I signed the final piece of paper passing ownership of Lou-Lou to me and felt the sudden weight of responsibility.  It was a weight I’d always been wary of.  Responsibility wasn’t a thing to be taken lightly.  I started to worry.  I prayed I made the right decision, that I’d be able to take care of Lou-Lou as well as she deserved.

Hot tires searing over hot asphalt in the Chilean desert and I had to contort my legs to find a bearable position in the back of the car.  I’d been packed in with piles of car parts.  I put my feet on the giant gears of an axle and adjusted myself to lean against a muffler.  The muffler wasn’t such a bad backrest since it gave a little in the middle.

I kept Lou-Lou tight in my arms.  She’d grown a year and been given a new name, and despite being covered in hair she was somehow pale.  The paleness was in her eyes, they had the resigned look of a sick child.  My heart broke looking at her.

What killed me was that there was nothing more I could do.  I’d waved down the car the moment I realized her nosebleed wasn’t coagulating, I used up all the gauze in my first aid kit trying to stifle the blood, but I was in the middle of nowhere.  I had no more resources.  There was no Walgreens or Vet around the corner.  I didn’t even have cell service to look up emergency ways to stop a nose bleed.

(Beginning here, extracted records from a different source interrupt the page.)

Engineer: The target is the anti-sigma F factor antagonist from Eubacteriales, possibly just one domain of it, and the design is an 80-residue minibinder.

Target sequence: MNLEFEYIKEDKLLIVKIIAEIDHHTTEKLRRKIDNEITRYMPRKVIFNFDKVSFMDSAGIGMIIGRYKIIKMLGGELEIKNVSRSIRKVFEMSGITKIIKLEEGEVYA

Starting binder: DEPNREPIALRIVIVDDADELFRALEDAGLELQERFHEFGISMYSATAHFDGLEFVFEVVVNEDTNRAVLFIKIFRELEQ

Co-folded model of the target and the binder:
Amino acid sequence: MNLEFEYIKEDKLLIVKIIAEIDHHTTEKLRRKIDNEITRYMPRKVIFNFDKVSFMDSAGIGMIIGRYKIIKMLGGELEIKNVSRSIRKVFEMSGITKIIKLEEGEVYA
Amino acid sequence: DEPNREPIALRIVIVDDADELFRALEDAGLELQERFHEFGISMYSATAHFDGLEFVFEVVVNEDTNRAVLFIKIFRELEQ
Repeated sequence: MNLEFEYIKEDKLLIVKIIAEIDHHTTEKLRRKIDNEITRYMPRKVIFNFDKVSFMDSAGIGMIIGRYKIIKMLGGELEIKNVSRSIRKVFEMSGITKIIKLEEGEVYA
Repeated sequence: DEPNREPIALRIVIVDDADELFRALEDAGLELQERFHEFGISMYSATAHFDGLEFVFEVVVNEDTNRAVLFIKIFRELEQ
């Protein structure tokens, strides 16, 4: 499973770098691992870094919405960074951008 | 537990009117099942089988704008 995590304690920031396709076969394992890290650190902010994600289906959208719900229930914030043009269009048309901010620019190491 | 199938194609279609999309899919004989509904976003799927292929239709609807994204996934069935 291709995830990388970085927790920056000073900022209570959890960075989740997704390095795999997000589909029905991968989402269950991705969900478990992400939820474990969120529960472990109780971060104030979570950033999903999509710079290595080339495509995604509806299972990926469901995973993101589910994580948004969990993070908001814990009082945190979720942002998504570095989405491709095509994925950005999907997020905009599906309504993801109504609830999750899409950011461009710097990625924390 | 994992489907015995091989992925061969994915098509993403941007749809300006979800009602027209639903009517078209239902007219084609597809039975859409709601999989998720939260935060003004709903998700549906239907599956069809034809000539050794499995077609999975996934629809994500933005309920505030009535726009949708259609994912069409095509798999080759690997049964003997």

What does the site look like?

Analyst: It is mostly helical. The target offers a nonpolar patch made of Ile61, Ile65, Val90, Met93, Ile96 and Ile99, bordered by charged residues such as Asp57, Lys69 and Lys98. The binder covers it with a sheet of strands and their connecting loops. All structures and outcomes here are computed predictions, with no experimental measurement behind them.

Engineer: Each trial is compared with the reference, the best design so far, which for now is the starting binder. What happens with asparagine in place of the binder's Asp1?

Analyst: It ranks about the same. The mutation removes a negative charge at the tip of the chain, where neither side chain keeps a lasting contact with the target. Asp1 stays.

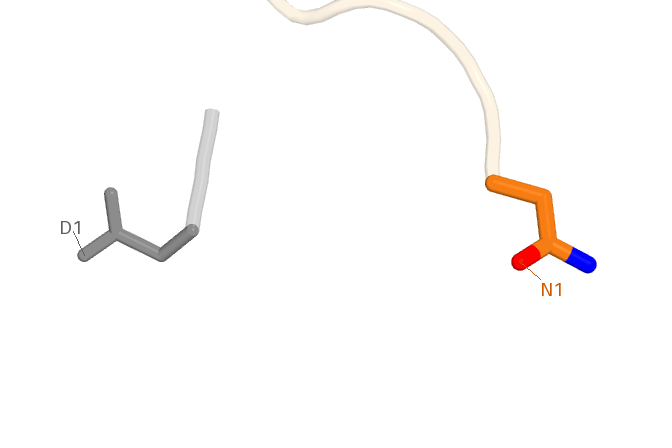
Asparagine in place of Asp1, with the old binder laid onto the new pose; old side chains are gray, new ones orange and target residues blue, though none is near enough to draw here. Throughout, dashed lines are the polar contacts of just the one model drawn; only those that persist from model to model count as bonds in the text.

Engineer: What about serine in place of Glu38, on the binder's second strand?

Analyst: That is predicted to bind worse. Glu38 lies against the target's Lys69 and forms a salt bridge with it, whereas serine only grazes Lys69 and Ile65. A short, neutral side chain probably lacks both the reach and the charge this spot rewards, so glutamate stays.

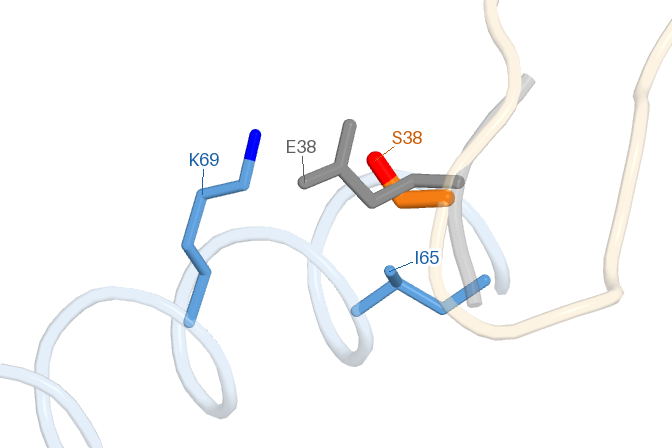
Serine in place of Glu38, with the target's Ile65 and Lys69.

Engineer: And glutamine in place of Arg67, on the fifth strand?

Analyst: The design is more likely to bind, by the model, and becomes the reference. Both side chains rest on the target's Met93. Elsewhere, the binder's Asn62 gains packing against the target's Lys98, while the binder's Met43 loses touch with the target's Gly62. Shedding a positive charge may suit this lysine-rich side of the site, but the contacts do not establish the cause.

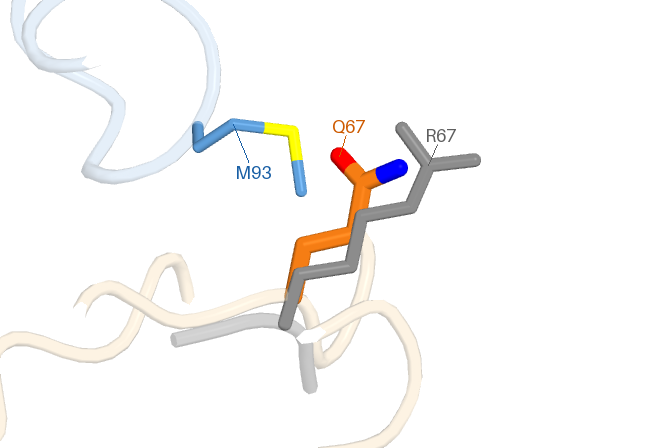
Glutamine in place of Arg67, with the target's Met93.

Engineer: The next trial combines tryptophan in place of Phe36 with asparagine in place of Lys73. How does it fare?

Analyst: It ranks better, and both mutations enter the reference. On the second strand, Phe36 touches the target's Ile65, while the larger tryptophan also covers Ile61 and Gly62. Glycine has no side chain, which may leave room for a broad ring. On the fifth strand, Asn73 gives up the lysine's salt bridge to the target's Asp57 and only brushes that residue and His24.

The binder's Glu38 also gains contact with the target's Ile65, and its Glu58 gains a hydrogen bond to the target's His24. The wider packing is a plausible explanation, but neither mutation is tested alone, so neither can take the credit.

The monotony of walking everyday had made me forget what a tremendous task I was undertaking.  I’d forgotten crossing hundreds of kilometers of desert wasn’t a common thing because it wasn’t an easy thing.

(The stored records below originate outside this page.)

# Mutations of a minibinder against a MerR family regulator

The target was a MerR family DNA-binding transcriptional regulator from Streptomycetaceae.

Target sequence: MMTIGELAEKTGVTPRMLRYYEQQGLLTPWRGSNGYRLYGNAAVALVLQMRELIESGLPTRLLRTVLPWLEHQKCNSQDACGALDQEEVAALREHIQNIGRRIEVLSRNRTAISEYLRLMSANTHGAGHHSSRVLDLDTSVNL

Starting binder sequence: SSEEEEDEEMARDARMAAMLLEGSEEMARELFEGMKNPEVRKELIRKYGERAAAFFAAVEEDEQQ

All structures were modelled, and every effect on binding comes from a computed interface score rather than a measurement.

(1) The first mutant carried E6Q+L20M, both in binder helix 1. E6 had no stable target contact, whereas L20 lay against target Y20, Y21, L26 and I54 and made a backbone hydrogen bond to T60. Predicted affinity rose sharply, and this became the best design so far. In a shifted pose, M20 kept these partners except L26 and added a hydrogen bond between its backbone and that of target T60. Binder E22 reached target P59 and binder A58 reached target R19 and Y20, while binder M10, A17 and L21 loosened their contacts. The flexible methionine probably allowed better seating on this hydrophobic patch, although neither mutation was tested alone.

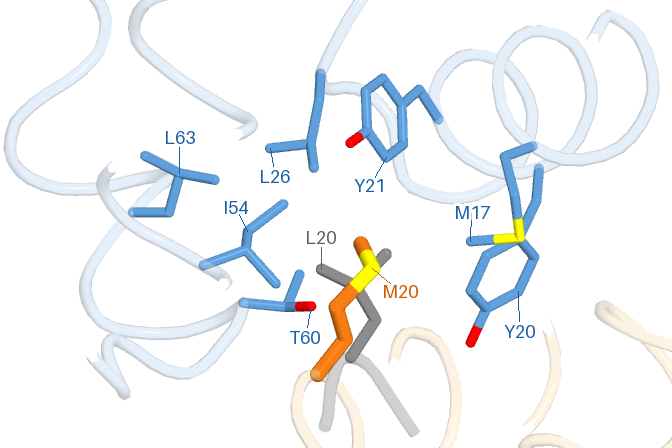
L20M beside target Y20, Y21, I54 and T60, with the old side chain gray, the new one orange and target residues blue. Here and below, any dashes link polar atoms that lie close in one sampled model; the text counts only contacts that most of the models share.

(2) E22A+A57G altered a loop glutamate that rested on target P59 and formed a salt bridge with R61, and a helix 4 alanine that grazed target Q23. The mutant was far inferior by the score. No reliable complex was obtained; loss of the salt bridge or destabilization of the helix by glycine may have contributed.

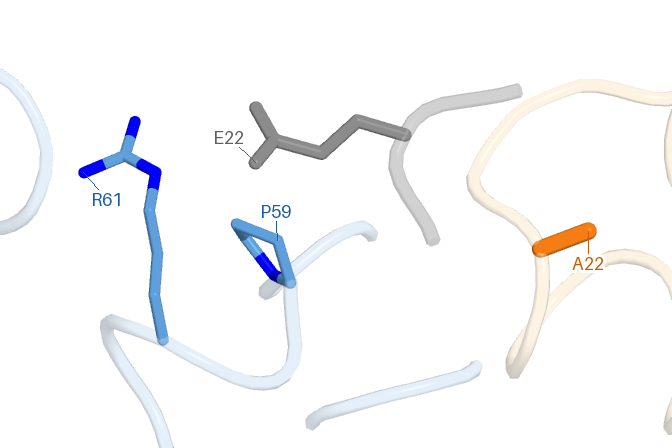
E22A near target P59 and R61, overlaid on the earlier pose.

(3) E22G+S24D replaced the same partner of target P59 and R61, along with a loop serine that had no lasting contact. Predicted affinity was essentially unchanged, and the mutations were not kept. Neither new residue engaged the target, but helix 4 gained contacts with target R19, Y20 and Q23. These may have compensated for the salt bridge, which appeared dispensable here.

The stony-eyed young man in the backseat turned to me.  “Forty minutes, my friend.”  He tapped at his wrist although he wore no watch.

“Forty minutes…”

The car couldn’t drive fast enough.

The two girls in the backseat were turned to watch Savannah.  Both had their head leaned against the other’s.  “Poor baby…” said one of them.

I stroked Savannah’s back, my hand so covered in blood I painted Savannah’s hair.  “It’s alright baby girl.”  I kissed her forehead.  “We’re almost there, we’ll be there soon, we’re almost there.”

Savannah’s eyes weakly flicked to mine.  She trusted me.  I prayed I wouldn’t let her down.